When Costs Spike: Complications and NICU
The figures above assume a relatively uncomplicated pregnancy. If your baby needs time in the neonatal intensive care unit, the bill escalates quickly. Average daily NICU spending in 2021 ranged from $1,203 for basic nursery-level care to $3,741 per day for the highest-acuity Level IV care, which handles the most complex cases.
Length of stay matters enormously. A standard newborn nursery stay averages about 2.9 days. A Level IV NICU admission averages close to 15 days. At those daily rates, a Level IV stay can exceed $128,000 in total spending for the admission. Most of this is covered by insurance if you have it, but your share will likely hit your plan’s out-of-pocket maximum.
Complications for the mother, such as preeclampsia, hemorrhage, or an emergency C-section after a planned vaginal delivery, also add significantly to the total. The wide variation in C-section costs (with a standard deviation of nearly $20,000) reflects how much more expensive complicated surgical deliveries can be compared to routine ones.
How to Estimate Your Specific Cost
Start by calling your insurance company and asking for a cost estimate for delivery at the hospital where you plan to give birth. Most insurers can provide an estimate based on your plan’s benefits and the hospital’s contracted rates. Ask specifically about the facility fee, physician fee, and anesthesia, since these are billed separately and your plan may cover them at different rates.

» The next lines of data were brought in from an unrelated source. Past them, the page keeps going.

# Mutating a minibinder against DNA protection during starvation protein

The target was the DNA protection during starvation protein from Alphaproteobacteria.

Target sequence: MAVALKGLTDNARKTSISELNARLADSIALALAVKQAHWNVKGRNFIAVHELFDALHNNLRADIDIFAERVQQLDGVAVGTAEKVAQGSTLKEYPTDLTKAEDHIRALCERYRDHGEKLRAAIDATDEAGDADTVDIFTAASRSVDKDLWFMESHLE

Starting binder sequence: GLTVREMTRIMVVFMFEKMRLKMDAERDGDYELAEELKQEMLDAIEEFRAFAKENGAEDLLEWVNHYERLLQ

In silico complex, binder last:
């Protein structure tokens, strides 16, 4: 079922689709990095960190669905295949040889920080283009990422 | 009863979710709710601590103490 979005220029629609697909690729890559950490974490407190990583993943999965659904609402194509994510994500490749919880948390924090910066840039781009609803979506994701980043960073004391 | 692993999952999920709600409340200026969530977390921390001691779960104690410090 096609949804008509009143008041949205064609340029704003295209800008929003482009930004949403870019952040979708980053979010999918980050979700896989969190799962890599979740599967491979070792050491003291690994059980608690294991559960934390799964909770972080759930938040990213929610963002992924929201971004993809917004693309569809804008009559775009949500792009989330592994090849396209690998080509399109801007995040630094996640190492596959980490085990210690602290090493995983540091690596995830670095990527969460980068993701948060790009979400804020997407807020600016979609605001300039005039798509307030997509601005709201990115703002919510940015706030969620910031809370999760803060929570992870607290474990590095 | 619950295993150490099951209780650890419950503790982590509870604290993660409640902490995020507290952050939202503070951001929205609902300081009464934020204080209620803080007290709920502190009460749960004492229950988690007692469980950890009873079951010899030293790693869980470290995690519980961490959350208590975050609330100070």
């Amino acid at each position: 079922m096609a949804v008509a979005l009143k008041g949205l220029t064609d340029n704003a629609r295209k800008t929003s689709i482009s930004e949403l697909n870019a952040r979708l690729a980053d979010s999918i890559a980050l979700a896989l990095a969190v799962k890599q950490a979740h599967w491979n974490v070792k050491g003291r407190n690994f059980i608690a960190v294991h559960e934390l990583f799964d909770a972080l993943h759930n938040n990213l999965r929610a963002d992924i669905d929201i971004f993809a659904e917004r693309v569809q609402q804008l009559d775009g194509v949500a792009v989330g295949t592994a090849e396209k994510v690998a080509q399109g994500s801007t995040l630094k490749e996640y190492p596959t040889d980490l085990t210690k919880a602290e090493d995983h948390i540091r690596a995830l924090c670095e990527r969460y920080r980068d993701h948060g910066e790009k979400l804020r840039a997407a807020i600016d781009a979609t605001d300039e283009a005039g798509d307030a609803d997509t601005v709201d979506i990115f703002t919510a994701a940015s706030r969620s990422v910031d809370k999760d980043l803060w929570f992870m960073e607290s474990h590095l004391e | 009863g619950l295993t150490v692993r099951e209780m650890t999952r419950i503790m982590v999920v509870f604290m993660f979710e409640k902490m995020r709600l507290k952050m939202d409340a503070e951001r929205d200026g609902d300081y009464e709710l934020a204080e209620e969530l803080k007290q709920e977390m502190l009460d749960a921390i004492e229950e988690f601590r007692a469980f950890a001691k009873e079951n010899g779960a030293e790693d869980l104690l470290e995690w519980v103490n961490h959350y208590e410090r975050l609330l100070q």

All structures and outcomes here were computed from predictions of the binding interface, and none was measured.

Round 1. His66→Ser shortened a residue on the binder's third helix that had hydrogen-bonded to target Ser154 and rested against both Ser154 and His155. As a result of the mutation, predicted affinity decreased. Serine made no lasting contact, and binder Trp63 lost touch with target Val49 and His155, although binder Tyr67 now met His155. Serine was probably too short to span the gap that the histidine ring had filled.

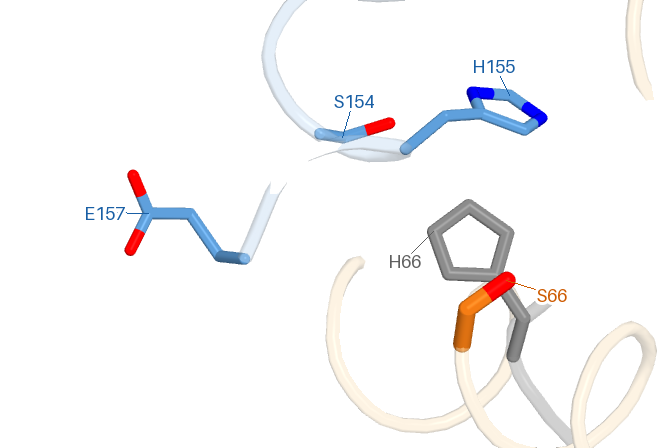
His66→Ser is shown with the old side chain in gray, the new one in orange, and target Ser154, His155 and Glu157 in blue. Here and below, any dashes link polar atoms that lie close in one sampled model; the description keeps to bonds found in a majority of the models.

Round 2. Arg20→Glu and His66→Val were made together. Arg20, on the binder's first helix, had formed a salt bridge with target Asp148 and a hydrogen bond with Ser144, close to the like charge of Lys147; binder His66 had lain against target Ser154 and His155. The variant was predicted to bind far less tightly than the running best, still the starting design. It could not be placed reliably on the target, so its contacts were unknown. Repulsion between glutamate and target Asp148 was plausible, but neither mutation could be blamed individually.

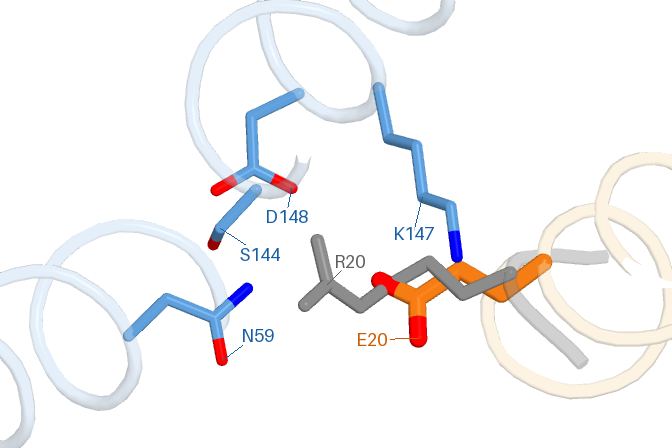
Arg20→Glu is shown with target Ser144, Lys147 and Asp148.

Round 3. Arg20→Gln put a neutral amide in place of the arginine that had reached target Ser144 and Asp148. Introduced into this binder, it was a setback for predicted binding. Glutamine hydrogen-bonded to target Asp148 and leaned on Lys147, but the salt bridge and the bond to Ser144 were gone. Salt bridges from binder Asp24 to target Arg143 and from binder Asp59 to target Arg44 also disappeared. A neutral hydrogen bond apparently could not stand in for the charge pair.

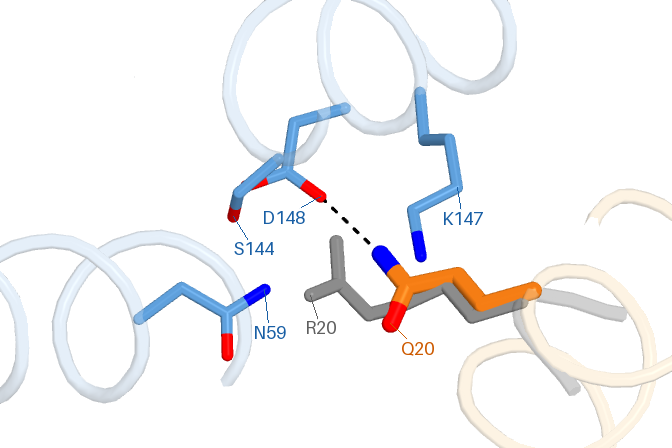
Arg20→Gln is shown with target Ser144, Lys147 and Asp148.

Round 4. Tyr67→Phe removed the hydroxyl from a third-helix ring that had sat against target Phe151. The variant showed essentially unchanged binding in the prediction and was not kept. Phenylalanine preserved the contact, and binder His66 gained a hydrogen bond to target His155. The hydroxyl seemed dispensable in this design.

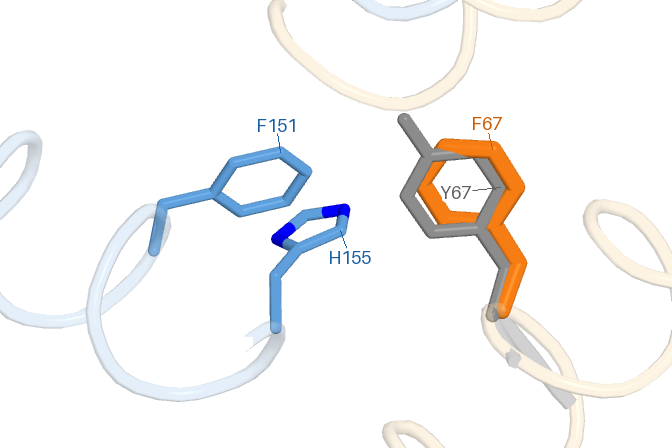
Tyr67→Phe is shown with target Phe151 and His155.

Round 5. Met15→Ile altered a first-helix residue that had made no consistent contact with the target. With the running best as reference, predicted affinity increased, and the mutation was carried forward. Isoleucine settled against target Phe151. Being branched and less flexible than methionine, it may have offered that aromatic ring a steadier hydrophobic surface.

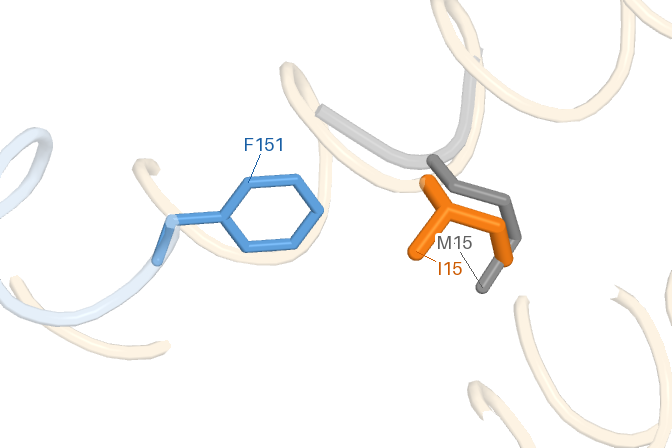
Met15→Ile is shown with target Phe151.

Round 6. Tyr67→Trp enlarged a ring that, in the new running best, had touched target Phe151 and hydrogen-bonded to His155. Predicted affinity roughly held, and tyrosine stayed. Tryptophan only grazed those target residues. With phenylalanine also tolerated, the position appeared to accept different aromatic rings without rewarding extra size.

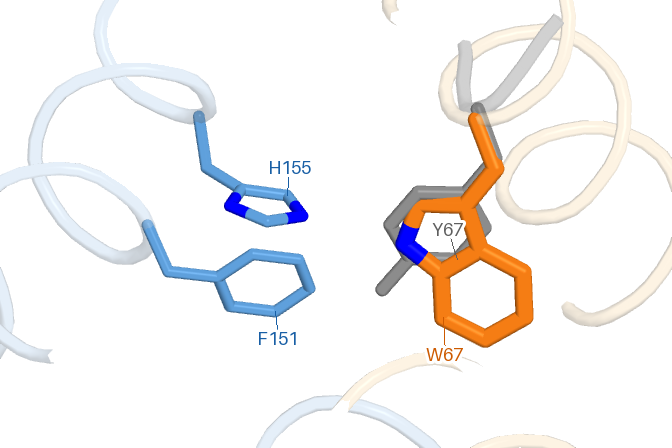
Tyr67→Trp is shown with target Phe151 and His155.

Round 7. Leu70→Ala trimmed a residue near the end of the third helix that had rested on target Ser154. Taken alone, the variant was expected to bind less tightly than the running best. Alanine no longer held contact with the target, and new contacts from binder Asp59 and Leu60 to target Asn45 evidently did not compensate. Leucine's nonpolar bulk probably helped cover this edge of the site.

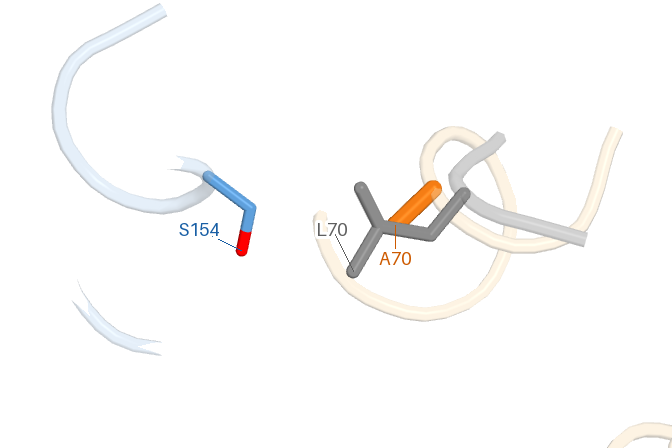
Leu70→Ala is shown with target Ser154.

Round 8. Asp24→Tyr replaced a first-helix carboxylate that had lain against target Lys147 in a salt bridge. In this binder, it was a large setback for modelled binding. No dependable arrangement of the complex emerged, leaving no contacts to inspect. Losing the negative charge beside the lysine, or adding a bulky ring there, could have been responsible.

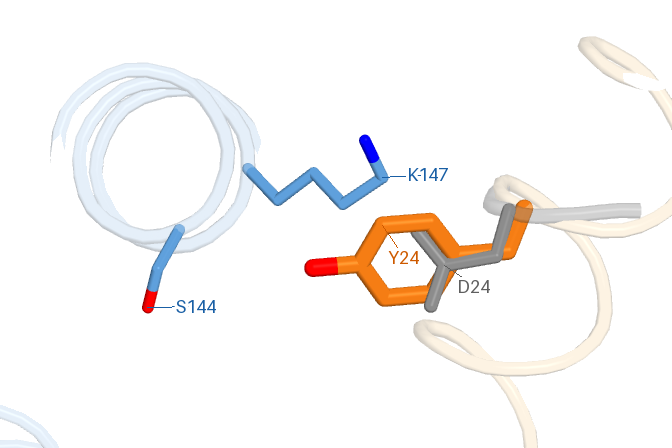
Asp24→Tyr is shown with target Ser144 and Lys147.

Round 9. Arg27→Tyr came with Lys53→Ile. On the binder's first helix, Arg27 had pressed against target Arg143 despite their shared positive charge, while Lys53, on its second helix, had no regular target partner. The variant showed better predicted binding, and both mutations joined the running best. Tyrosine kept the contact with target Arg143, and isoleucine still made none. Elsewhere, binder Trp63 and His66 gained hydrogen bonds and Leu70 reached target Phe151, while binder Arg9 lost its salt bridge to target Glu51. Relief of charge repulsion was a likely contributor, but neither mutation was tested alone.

Check whether your obstetrician, the hospital, and the anesthesiology group are all in-network. Out-of-network charges for even one provider can add thousands to your bill. Federal protections under the No Surprises Act prevent most surprise bills from out-of-network providers at in-network facilities, but verifying coverage ahead of time is still worth doing.
If you’re comparing hospitals, ask each one for a price estimate or look up their published standard charges, which hospitals are now required to post online. The sticker prices listed there won’t match what you’ll actually pay, but they can help you compare relative costs between facilities in your area.